16 June 2012

He’s back

David Lindsay writes:
He is over here again.

The present Dalai Lama was born hundreds of miles outside Tibet. The Tibetans themselves migrated to what is now Tibet from further east in China, but huge numbers of them never did and never have done. The Dalai Lama comes from one such family.

Before 1959, Tibet was not an independent state ruled benignly by the Dalai Lama and given over almost entirely to the pursuit of spirituality. Tibet was certainly ruled by the Dalai Lama, by the lamas generally, and by the feudal landlord class from which the lamas were drawn. “Dalai” is a family name; only a member of the House of Dalai can become the Dalai Lama.

Well over 90 per cent of the population was made up of serfs, the background from which the present rulers of Tibet are drawn. That system was unique in China, and existed only because successive Emperors of China had granted the Tibetan ruling clique exactly the “autonomy” for which it still campaigns from “exile”. Life expectancy in Tibet was half what it is today.

There has never been an independent state of Tibet. Likewise, the presence of large numbers of Han (ethnic Chinese in the ordinary sense) and other Chinese ethnic groups in Tibet is nothing remotely new. The one-child policy does not apply in Tibet, so the Han majority there is the ethnic Tibetans’ own fault, if they even see it as a problem. It is totally false to describe the Dalai Lama as “their spiritual leader”. Relatively few would view him as such. In particular, Google “Dorje Shugden” for, to put at its mildest, some balance to the media portrayal of the present Dalai Lama.

Moreover, he has never condemned either the invasion of Afghanistan or the invasion of Iraq.

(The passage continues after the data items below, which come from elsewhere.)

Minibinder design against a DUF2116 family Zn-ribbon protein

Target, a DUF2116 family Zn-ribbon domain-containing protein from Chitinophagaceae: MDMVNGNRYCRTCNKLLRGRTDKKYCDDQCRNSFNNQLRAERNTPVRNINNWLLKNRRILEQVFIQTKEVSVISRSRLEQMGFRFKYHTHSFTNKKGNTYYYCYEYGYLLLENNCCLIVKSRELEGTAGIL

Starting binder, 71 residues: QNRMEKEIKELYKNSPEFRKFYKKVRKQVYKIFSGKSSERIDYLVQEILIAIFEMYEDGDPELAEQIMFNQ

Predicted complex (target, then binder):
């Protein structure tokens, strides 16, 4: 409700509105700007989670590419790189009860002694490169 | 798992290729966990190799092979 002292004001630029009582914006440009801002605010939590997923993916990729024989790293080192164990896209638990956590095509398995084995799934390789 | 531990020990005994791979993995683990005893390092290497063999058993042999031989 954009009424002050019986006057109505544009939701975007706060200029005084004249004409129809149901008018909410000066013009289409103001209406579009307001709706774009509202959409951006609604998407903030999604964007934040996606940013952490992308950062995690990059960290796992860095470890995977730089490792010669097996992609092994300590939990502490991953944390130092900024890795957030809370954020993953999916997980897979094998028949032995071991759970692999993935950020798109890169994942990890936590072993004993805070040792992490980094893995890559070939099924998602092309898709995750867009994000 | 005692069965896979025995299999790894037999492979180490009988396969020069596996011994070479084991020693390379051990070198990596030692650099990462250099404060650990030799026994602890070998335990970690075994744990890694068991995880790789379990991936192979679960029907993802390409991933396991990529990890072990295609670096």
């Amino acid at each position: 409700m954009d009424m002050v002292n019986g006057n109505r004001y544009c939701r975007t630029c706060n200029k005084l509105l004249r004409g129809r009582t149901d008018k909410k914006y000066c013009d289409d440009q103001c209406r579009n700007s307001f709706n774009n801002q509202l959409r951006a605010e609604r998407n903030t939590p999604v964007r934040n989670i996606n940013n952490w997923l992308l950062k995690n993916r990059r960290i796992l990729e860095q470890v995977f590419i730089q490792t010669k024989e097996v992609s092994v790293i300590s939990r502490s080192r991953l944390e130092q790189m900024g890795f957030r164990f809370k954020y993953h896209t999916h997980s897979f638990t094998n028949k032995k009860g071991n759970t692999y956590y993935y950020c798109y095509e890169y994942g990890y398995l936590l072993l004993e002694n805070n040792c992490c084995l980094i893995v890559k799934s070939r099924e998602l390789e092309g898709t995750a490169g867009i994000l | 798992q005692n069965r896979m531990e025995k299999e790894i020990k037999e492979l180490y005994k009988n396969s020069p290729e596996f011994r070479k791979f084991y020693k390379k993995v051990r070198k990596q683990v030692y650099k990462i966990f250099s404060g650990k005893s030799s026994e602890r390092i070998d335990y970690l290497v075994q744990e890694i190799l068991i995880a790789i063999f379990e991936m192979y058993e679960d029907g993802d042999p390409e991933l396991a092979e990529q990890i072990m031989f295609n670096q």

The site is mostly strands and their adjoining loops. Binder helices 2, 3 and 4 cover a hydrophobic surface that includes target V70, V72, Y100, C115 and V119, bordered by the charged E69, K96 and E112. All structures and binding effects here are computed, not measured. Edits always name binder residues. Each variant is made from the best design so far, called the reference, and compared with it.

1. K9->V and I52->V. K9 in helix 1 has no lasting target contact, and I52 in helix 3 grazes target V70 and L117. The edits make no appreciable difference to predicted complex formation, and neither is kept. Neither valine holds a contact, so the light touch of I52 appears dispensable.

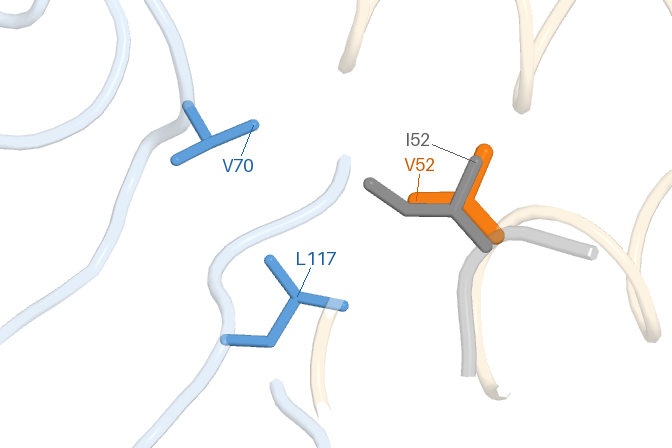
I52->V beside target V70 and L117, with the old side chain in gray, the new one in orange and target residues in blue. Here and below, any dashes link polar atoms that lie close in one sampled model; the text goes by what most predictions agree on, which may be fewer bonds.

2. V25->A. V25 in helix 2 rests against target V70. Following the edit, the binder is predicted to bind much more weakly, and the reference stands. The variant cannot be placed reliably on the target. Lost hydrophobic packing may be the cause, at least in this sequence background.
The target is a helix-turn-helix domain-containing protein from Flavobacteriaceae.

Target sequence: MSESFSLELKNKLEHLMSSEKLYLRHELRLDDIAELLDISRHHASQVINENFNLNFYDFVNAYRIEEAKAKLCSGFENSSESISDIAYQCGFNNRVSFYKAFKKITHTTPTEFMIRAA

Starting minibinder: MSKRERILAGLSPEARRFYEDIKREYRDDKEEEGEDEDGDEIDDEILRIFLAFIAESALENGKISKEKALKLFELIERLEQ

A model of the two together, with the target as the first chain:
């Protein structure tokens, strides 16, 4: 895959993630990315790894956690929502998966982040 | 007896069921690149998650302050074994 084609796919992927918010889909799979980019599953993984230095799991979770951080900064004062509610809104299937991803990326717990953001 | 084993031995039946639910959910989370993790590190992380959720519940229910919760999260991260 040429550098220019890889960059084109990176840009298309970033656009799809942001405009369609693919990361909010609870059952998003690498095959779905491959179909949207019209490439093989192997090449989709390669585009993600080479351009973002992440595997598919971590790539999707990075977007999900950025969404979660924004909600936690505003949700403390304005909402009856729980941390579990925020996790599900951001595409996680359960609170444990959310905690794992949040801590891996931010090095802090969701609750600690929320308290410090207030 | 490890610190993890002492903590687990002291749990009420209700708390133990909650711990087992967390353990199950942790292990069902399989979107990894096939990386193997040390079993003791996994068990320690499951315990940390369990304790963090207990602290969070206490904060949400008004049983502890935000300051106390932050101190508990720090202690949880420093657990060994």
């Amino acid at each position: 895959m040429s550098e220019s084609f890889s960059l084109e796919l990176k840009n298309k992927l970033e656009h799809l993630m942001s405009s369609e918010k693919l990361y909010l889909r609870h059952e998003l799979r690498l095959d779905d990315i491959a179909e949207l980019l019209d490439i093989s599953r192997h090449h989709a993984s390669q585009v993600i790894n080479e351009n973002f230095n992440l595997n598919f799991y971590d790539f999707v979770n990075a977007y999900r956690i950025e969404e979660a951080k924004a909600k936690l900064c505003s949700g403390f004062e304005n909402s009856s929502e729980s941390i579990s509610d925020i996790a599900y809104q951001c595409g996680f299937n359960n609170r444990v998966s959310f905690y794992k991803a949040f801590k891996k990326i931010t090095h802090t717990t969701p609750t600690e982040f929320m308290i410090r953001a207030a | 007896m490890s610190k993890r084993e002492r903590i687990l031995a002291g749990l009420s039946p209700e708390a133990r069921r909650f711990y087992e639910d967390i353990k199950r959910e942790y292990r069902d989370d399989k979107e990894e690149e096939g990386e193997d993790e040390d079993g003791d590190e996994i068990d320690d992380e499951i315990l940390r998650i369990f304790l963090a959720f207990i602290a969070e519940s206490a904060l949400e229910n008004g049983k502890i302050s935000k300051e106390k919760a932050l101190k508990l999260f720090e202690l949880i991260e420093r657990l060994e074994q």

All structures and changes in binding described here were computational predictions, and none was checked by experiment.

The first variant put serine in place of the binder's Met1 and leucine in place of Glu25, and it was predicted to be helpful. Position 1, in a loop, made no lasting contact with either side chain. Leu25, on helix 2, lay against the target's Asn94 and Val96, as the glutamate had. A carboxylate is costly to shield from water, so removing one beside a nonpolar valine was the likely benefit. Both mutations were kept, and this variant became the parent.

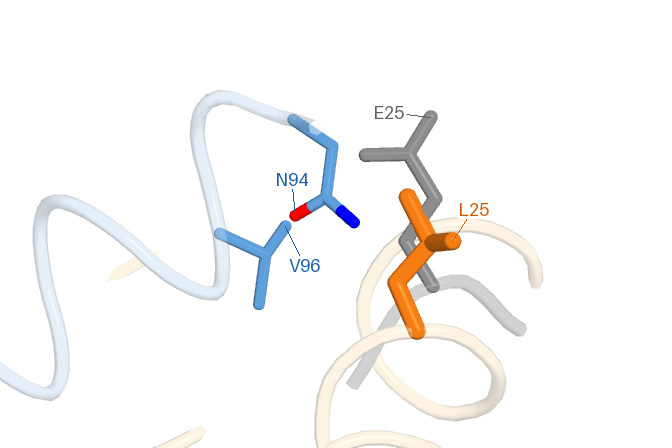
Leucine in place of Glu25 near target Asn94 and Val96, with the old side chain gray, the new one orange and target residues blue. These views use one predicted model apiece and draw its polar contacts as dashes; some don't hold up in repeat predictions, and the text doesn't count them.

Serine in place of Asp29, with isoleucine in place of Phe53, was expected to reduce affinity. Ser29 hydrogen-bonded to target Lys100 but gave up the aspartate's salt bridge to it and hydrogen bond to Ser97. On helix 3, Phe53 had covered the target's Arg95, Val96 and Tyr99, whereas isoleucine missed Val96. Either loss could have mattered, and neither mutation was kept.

For more on Buddhism as no more a religion of peace than Islam is, see Sri Lanka, Burma, Mongolia, Japan, Thailand, and beyond. In fact, an examination of the relevant texts shows that violence in general and war in particular are fundamental to Buddhism, admittedly a difficult thing to define, in the way that they are to Islam and at least arguably to Judaism, but simply are not, as a first principle, to Christianity. Tibet is particularly striking for this. It is also more than worth noting that the Sri Lankan war criminals were among those on whose behalf Liam Fox was treasonably running a parallel foreign policy out of his office and via his fake charity.
The Dalai Lama is no longer a threat to any government, as far as the political climate inside China goes.  Most Tibetans within China do recognise that their lives today are much better off than they were under the old Buddhist theocracy, even if their economic condition remains wretched on account of the only-partial decollectivisation mixed with market reforms which has characterised the rule of the post-Deng CCP.  Tellingly, by unofficial polling most Tibetans simply do not identify with the Dalai Lama, the former lama-slaveowner-dominated ‘government’-in-exile, or with their political cause.  The only persons the Dalai Lama is capable of harming inside China seem to be the tragic souls who demand the Dalai Lama’s return to China, and who burn themselves to death in protest as a result.

In the Anglosphere and in Europe, the Dalai Lama’s political efforts are pernicious in a different way.  He serves as the lightning rod of all manner of politically dubious causes (including Uyghur separatism and, by extension, Japanese far-right militarism and territorial expansionism - at China’s expense).  Simultaneously, by way of his deft counter-propagansiding against a government as singularly inept at presenting its own case before a world audience as China’s, managed to have made of himself an icon of ‘nonviolent’ resistance to authoritarianism in the process.  Recently, though, his efforts at attracting Western sympathy have drawn some scepticism, and by no means just from Chinese netizen-fenqing with axes to grind.

More attention to the rights and dignities - political, social, economic, cultural - of the Tibetan people in China, is an urgent and, I would say, dire necessity:  if for no other reason than against the encroachment of the faceless, all-consuming cultural black hole which ‘reform and opening’ continues to, well, open.  But the idea that the Dalai Lama or his ‘government’-in-exile are the right people for the job seems to me to be slightly unwarranted.  Why not have leaders and advocates for the Tibetan people who were, for one thing, actually born in Tibet, and who have actually lived in Tibet over the last sixty years?